### Work task
Only the number is needed: how many lines of the entries below contain the word "pair".

---*---

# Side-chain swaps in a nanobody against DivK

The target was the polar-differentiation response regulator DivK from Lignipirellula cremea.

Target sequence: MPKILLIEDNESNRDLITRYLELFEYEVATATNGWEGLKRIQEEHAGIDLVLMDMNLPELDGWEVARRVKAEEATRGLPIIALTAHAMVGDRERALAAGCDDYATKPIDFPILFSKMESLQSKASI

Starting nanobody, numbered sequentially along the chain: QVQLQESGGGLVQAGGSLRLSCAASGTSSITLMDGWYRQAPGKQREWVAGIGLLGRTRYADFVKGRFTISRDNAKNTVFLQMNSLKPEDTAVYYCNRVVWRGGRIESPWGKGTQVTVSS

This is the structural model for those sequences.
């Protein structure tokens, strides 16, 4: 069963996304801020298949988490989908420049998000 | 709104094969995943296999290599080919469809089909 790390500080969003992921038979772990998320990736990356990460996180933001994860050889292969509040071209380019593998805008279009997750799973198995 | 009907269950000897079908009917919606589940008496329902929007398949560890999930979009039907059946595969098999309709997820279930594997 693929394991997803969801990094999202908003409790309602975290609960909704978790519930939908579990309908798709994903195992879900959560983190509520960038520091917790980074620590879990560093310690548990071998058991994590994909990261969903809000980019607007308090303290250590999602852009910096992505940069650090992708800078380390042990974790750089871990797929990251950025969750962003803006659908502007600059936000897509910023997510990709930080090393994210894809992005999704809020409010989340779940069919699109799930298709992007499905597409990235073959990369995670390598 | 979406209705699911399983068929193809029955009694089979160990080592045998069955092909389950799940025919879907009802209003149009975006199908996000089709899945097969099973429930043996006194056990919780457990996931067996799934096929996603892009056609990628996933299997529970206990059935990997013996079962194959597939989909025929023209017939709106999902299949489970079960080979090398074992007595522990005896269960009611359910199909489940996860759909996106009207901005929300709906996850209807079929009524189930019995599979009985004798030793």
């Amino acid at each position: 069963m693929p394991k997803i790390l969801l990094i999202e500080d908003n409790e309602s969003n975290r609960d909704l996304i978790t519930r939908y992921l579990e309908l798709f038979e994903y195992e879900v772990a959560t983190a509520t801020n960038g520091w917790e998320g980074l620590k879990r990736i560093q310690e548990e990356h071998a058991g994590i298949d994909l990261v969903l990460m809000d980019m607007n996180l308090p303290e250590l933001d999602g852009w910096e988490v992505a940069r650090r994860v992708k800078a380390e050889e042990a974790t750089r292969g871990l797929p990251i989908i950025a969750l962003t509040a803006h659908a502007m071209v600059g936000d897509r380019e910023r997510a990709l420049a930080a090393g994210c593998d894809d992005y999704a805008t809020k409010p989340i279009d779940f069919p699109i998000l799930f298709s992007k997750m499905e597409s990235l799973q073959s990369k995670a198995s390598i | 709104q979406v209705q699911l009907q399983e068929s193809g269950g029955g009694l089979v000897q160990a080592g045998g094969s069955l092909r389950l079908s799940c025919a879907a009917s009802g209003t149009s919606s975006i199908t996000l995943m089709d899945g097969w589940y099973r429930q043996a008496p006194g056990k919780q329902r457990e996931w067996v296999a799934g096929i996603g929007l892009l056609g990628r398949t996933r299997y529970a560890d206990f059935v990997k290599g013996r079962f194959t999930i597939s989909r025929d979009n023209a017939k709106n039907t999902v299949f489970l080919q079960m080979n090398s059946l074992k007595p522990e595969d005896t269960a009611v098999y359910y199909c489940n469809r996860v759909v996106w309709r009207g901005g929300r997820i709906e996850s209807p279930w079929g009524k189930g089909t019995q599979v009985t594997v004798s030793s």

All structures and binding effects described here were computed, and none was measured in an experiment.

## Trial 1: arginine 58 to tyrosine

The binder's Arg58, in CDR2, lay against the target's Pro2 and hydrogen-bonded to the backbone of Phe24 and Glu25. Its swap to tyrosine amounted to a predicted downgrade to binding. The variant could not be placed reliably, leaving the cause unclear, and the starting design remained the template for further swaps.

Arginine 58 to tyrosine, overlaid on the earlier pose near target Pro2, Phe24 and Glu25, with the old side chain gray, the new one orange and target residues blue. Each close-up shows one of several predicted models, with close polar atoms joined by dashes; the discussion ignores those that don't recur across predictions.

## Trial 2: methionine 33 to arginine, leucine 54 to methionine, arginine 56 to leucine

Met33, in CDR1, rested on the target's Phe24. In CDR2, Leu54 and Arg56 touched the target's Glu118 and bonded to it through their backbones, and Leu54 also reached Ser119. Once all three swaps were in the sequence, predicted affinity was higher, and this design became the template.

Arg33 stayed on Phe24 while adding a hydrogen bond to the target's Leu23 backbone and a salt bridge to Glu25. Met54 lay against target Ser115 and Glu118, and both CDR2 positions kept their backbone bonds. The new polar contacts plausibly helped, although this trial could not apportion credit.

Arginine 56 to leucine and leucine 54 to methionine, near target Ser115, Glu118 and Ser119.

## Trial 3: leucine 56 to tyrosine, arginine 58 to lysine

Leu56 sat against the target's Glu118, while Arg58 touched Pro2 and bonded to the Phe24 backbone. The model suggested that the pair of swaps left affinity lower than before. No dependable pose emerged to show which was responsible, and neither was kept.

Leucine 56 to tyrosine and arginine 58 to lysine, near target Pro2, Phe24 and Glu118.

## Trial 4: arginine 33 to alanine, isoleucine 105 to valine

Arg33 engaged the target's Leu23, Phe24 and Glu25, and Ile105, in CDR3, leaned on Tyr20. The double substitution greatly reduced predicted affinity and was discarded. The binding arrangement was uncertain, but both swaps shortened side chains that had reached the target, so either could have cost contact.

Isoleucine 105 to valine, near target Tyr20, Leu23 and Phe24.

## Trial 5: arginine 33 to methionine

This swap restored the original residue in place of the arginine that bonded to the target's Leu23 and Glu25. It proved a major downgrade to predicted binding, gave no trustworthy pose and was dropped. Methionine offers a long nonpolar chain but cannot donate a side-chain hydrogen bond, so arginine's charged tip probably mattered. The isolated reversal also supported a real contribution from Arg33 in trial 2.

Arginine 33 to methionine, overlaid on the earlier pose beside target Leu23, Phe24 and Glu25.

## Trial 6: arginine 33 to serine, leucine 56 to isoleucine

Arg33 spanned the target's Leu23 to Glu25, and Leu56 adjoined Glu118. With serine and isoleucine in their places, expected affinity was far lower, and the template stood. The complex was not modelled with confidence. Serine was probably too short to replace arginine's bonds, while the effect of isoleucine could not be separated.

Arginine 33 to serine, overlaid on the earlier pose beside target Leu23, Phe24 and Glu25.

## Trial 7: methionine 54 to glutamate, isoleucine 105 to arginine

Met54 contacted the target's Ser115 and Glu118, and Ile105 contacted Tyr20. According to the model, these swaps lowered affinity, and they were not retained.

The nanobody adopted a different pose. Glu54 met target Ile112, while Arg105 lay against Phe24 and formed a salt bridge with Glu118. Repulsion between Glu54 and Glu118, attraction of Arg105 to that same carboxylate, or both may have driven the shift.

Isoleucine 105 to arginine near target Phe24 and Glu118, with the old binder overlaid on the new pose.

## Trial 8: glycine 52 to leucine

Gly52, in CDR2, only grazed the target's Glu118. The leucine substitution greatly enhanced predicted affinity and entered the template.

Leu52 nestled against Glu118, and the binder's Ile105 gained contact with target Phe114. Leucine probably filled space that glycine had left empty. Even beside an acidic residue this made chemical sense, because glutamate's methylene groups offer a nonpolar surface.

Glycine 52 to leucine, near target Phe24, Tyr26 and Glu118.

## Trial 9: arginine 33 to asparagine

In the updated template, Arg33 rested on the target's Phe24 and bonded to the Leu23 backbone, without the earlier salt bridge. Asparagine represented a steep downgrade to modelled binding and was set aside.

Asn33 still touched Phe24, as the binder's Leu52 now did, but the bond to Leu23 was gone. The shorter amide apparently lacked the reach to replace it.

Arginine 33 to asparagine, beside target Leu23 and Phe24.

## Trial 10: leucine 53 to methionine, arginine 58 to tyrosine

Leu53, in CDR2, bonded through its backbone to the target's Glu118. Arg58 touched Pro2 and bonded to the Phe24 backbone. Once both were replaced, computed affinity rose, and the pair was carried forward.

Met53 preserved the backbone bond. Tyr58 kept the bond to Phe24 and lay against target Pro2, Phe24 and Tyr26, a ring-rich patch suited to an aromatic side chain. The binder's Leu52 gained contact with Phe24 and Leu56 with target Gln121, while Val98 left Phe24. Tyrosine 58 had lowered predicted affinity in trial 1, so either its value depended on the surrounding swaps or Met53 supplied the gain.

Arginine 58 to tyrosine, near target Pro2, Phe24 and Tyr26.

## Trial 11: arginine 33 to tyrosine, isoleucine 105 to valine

---*---

### Result of the task
2